1) It will only fix the prices of formulations (finished medicines sold in the market) and not of bulk drugs (raw material used to manufacture the finished product)

2) It will not use the earlier cost-plus formula but shall use what it calls “market based” pricing.

In its defence, the draft policy says: “The emphasis on price control starting at the bulk drug stage itself has in recent times, resulted in amongst other reasons shifting of manufacture of drugs away from the notified bulk drugs under price control. In fact only 47 bulk drugs out of the 74 notified in the First Schedule of the DPCO, 1995 are now under production. This has had a cascading effect on the formulations manufactured from the concerned bulk drugs which in turn has affected the availability of such formulations.”

This is a patently false argument. First, companies shifted production away from notified bulk drugs, not because the bulk drug price was controlled, but because prices of formulations that could be made from the bulk drug, were controlled. In fact, the industry has never clamoured for an upward revision of bulk drug prices. Its emphasis has always been on asking for decontrol of formulation prices. The reason is simple. Bulk drugs are not sold to consumers but to manufacturers of formulations. Hence bulk drug prices cannot be manipulated in the market like formulation prices and competition works to keep these prices stable. On the other hand, by unethical promotional practices, formulation prices can be manipulated as these are sold through recommendations by doctors and chemists.

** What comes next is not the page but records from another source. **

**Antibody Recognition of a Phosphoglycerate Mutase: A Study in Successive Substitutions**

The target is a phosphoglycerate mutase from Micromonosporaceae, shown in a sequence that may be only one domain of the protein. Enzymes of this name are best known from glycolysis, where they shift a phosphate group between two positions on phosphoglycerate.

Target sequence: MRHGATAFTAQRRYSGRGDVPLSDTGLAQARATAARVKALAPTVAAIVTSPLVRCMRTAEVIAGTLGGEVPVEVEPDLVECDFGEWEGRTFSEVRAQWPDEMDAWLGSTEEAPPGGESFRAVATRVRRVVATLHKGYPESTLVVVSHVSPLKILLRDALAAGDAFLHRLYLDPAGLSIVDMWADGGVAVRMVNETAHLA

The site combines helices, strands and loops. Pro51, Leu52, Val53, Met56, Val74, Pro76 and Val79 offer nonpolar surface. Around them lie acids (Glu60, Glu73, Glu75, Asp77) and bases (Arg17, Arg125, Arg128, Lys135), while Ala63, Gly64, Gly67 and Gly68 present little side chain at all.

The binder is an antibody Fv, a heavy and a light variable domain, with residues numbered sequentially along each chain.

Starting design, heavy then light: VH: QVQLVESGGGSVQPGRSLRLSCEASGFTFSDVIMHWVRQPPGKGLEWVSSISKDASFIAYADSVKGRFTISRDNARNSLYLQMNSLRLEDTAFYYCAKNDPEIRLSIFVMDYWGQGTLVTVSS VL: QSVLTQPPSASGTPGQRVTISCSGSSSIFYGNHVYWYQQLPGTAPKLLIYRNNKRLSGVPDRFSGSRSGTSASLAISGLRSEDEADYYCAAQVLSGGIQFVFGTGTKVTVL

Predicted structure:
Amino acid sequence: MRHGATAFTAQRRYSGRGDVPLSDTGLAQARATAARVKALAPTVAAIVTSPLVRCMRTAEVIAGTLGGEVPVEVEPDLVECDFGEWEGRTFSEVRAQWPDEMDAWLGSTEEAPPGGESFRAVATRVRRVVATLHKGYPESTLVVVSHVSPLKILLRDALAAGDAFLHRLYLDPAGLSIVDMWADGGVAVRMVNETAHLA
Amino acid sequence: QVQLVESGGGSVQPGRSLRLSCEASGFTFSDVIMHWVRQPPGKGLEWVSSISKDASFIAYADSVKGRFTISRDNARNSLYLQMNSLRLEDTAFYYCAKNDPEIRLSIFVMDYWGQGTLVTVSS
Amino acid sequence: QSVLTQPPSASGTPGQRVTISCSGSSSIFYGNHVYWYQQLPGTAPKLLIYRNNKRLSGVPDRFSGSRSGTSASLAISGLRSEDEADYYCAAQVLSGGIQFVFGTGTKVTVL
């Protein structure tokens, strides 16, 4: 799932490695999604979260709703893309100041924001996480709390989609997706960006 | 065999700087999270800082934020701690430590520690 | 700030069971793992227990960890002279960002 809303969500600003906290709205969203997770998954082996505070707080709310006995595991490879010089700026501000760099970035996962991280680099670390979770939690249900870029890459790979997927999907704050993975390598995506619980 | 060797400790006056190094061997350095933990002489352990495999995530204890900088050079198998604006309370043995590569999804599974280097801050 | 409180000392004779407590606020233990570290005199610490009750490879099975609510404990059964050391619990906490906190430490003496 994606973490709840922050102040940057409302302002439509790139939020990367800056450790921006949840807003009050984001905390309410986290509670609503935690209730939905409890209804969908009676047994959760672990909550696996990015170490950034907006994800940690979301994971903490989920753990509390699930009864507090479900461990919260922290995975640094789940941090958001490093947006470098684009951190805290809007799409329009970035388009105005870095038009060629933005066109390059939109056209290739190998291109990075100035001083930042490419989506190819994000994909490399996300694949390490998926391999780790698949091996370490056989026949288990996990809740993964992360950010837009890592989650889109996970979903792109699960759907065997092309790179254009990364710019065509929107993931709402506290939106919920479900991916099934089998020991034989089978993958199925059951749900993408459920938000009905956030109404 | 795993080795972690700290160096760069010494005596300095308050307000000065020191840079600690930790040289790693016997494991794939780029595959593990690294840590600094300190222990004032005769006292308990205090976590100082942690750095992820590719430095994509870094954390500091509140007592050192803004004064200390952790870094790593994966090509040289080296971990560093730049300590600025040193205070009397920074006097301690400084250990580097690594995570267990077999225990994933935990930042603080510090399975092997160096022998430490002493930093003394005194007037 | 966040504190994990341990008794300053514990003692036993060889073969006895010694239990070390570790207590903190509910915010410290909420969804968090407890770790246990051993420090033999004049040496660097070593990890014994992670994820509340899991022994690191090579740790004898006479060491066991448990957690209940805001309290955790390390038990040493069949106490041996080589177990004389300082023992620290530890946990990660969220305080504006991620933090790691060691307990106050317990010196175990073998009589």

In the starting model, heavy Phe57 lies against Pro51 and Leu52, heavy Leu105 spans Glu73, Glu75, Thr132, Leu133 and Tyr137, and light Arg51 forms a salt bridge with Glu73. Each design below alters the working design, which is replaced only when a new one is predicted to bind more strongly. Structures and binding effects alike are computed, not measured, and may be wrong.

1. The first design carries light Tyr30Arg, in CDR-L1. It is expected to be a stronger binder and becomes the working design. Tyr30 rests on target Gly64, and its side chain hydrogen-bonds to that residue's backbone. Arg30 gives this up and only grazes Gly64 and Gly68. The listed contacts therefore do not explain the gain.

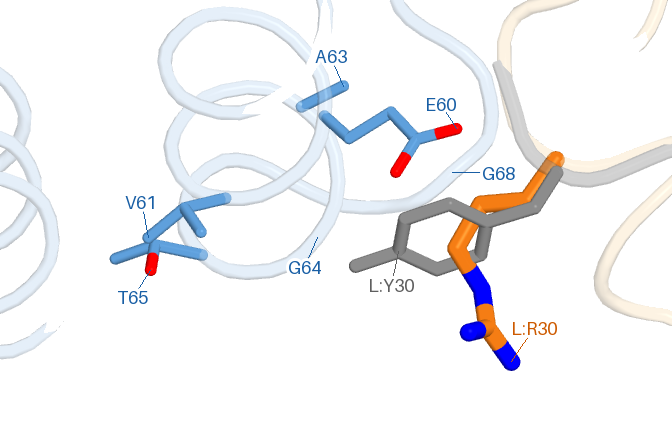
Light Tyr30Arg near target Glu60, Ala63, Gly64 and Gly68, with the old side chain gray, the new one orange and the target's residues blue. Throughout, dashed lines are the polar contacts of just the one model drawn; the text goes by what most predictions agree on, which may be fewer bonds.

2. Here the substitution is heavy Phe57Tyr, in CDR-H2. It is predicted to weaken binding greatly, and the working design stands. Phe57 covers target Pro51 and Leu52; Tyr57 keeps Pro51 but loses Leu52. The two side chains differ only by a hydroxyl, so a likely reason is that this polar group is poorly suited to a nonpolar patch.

The even more blatant manipulation of facts is in evidence when the policy argues for “market based pricing.” The draft policy argues: “The Indian economy is today largely market-driven and, particularly in the area of pricing of manufactured products, prices are determined by market conditions and market forces. Administered prices exist in a few areas, such as pricing of petroleum products and procurement prices of foodgrains but these are closely connected with a regime of subsidies paid by the Government. The pharmaceutical industry is a one lakh crore industry of which about Rs 48,200.00 crore is the domestic market.”

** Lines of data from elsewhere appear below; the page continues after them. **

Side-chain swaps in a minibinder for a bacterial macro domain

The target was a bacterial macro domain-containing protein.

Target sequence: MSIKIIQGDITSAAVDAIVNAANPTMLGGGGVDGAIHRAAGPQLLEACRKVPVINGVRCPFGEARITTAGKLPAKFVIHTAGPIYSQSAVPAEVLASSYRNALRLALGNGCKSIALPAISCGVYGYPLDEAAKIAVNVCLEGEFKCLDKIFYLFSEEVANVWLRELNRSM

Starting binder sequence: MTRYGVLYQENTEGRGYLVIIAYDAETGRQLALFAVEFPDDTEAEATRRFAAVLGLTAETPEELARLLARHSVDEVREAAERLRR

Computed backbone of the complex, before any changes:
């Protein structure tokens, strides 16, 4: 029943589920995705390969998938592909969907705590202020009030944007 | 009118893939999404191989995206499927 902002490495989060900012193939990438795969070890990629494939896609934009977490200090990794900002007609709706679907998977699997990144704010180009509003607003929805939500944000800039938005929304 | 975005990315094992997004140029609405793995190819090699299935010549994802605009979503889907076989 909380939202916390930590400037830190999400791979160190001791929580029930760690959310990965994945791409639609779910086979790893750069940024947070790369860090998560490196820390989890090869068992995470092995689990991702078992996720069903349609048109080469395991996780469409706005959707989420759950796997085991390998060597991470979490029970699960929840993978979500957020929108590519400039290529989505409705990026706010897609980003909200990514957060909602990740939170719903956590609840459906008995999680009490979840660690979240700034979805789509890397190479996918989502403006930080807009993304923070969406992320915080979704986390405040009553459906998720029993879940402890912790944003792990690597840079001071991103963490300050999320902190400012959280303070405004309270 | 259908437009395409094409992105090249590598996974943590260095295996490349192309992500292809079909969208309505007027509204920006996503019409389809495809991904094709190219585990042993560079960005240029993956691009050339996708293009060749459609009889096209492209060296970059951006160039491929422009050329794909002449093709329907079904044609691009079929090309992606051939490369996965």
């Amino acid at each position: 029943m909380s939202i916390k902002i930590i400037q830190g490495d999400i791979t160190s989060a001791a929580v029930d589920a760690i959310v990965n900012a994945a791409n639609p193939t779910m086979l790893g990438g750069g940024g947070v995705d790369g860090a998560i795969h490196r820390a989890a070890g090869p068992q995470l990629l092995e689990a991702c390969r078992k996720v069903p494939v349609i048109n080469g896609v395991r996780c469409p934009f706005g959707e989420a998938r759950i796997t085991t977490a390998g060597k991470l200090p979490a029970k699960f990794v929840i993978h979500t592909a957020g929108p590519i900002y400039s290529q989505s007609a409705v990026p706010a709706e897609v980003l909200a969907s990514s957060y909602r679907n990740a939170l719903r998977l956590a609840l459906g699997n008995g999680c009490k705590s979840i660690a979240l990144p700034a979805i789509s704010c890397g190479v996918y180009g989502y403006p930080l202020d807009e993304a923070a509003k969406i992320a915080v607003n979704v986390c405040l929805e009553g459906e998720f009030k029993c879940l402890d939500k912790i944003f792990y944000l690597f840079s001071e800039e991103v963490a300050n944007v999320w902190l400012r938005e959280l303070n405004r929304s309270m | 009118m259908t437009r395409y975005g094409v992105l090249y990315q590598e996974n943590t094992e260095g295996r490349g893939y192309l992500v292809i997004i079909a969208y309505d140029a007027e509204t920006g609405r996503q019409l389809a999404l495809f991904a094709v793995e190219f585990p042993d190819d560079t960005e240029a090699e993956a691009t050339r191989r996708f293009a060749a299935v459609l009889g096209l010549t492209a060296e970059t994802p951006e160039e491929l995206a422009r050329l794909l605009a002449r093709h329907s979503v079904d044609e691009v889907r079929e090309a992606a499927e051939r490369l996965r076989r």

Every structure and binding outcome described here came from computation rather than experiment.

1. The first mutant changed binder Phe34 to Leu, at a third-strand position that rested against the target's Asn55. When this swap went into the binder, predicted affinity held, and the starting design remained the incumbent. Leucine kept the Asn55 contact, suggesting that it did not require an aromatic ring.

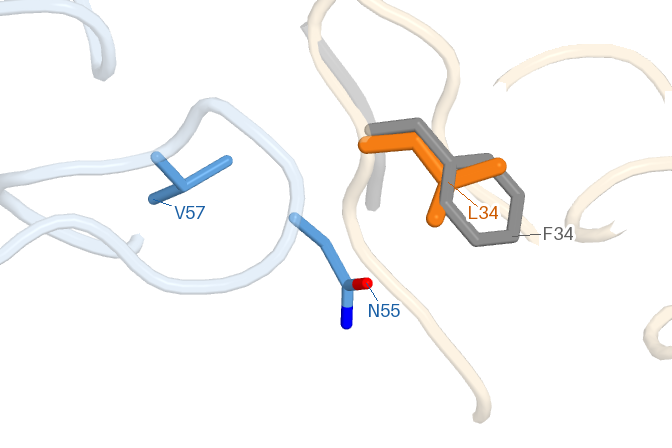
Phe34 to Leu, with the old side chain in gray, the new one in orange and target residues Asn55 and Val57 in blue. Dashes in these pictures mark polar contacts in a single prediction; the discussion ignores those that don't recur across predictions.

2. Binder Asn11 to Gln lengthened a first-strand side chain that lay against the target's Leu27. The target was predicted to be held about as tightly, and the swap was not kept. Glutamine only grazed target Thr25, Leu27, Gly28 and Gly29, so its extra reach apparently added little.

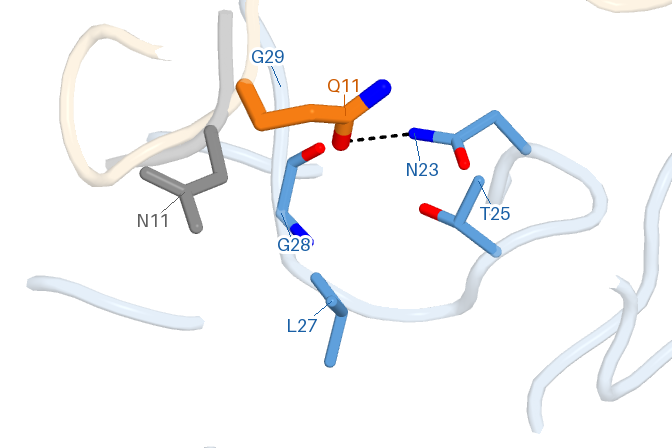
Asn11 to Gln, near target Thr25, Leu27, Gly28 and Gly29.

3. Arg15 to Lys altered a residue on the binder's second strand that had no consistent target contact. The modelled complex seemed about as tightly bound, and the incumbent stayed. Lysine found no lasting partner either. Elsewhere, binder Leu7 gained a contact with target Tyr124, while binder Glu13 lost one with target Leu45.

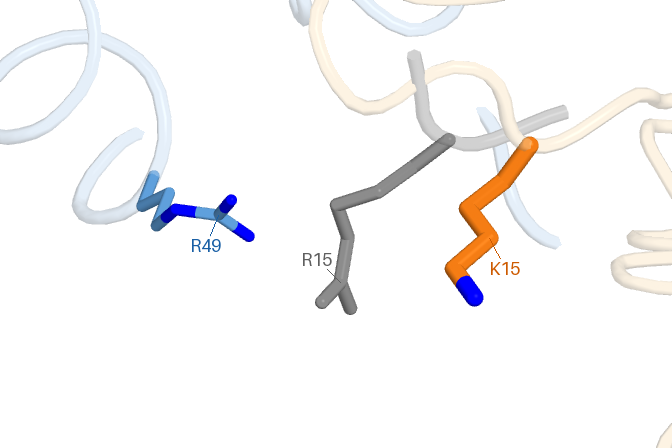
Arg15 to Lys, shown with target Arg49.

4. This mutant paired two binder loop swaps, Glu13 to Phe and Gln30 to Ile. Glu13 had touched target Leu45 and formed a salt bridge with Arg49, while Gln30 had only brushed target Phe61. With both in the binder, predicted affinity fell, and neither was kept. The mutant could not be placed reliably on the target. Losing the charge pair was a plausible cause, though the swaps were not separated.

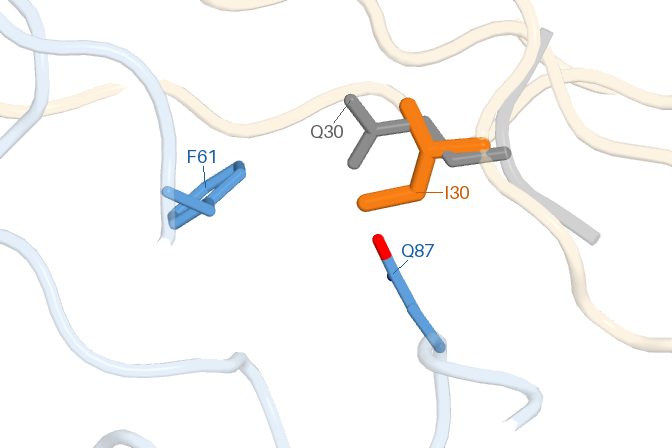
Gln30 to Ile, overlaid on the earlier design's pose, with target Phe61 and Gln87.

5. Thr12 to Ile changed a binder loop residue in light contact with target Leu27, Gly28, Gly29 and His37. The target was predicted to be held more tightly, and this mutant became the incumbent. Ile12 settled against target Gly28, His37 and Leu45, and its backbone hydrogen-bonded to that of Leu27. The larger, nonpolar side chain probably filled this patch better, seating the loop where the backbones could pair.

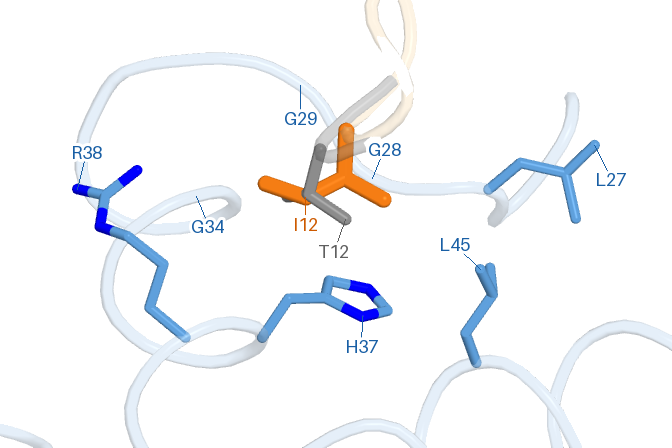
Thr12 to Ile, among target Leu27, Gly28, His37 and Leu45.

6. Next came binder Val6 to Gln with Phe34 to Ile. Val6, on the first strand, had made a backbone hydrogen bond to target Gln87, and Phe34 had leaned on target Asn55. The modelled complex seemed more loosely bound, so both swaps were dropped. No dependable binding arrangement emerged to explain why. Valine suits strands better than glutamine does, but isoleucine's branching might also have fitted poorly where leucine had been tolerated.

Thus the cat is finally out of the bag! What is important for the policy is to safeguard the interests of a one lakh crore rupees industry, not of lakhs of people who die or are pushed below the poverty line because of high drug prices.

It may be pointed out that in many areas like electricity, telephone (both landline and mobile), government puts a ceiling on prices. 

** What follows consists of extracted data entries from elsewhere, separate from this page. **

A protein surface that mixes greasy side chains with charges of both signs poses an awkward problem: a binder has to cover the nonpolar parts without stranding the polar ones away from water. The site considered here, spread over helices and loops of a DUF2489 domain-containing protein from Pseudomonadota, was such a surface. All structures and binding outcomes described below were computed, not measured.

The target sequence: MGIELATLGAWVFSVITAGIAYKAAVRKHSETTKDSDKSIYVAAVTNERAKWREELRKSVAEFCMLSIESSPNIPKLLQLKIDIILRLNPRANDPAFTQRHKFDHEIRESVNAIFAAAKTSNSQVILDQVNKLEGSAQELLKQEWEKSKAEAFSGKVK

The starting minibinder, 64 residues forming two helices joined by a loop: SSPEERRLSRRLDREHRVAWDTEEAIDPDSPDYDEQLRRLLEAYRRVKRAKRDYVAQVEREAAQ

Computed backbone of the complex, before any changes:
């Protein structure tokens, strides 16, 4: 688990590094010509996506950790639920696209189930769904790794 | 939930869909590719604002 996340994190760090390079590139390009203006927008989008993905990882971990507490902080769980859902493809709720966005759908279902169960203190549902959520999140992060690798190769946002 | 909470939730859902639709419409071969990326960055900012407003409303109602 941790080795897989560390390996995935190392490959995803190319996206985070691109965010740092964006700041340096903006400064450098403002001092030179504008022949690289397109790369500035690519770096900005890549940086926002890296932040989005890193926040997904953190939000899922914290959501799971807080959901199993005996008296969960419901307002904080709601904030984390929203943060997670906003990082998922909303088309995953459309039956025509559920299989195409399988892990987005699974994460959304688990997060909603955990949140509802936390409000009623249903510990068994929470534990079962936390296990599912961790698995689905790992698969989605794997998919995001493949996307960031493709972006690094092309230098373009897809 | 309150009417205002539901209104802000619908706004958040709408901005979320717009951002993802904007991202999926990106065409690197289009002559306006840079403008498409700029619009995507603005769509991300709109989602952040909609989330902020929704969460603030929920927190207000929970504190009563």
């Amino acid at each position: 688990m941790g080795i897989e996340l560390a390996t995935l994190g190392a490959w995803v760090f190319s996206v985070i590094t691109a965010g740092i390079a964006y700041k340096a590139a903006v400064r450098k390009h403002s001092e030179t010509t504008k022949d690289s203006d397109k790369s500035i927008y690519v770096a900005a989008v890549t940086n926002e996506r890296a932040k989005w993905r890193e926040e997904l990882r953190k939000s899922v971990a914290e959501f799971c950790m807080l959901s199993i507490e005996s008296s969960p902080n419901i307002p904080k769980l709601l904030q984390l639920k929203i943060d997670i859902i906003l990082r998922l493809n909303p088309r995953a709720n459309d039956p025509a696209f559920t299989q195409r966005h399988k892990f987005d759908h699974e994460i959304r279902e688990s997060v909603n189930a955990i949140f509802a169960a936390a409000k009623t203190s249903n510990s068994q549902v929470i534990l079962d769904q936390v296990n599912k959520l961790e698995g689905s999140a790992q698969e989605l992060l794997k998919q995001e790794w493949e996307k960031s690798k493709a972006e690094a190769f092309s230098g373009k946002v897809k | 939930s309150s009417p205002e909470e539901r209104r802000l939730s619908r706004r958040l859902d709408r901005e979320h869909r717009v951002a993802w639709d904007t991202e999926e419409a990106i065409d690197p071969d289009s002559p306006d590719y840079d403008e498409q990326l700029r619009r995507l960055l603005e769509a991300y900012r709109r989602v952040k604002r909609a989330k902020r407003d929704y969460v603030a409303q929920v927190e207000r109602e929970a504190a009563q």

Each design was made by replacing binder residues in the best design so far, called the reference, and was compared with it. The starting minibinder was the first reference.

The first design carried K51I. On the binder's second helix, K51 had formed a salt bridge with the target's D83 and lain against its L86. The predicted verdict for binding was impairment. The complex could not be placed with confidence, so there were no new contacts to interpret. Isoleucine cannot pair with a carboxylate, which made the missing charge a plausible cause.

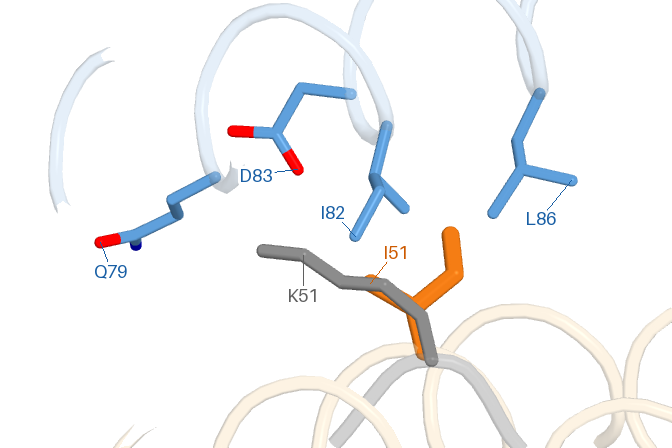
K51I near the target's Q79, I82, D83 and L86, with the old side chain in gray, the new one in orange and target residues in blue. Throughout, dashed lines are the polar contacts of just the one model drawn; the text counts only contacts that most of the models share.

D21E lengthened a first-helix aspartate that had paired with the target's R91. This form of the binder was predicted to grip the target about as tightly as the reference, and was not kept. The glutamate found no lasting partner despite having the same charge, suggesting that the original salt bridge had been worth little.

So what is this “market based pricing”?  The draft policy says: “The formulation will be priced only by fixing a Ceiling Price (CP)..… The Ceiling Price would be fixed on the basis of Weighted Average Price (WAP) of the top three brands by value.” This constitutes complete capitulation to the interests of the drug industry and complete denial of the rights of poor patients. By fixing the prices of drugs based on the cost of top-selling brands (which often means the most expensive) the government wishes to allow top companies to continue charging exorbitant prices for their medicines. In the case of a life-saving product, one would expect that prices fixed in a price-control regime would be the ‘floor price’, i.e. the price being charged by least expensive brand. Instead, the new policy, seeks to price drugs at the level charged by the most expensive brands. It is clear, whose interests such a policy will serve.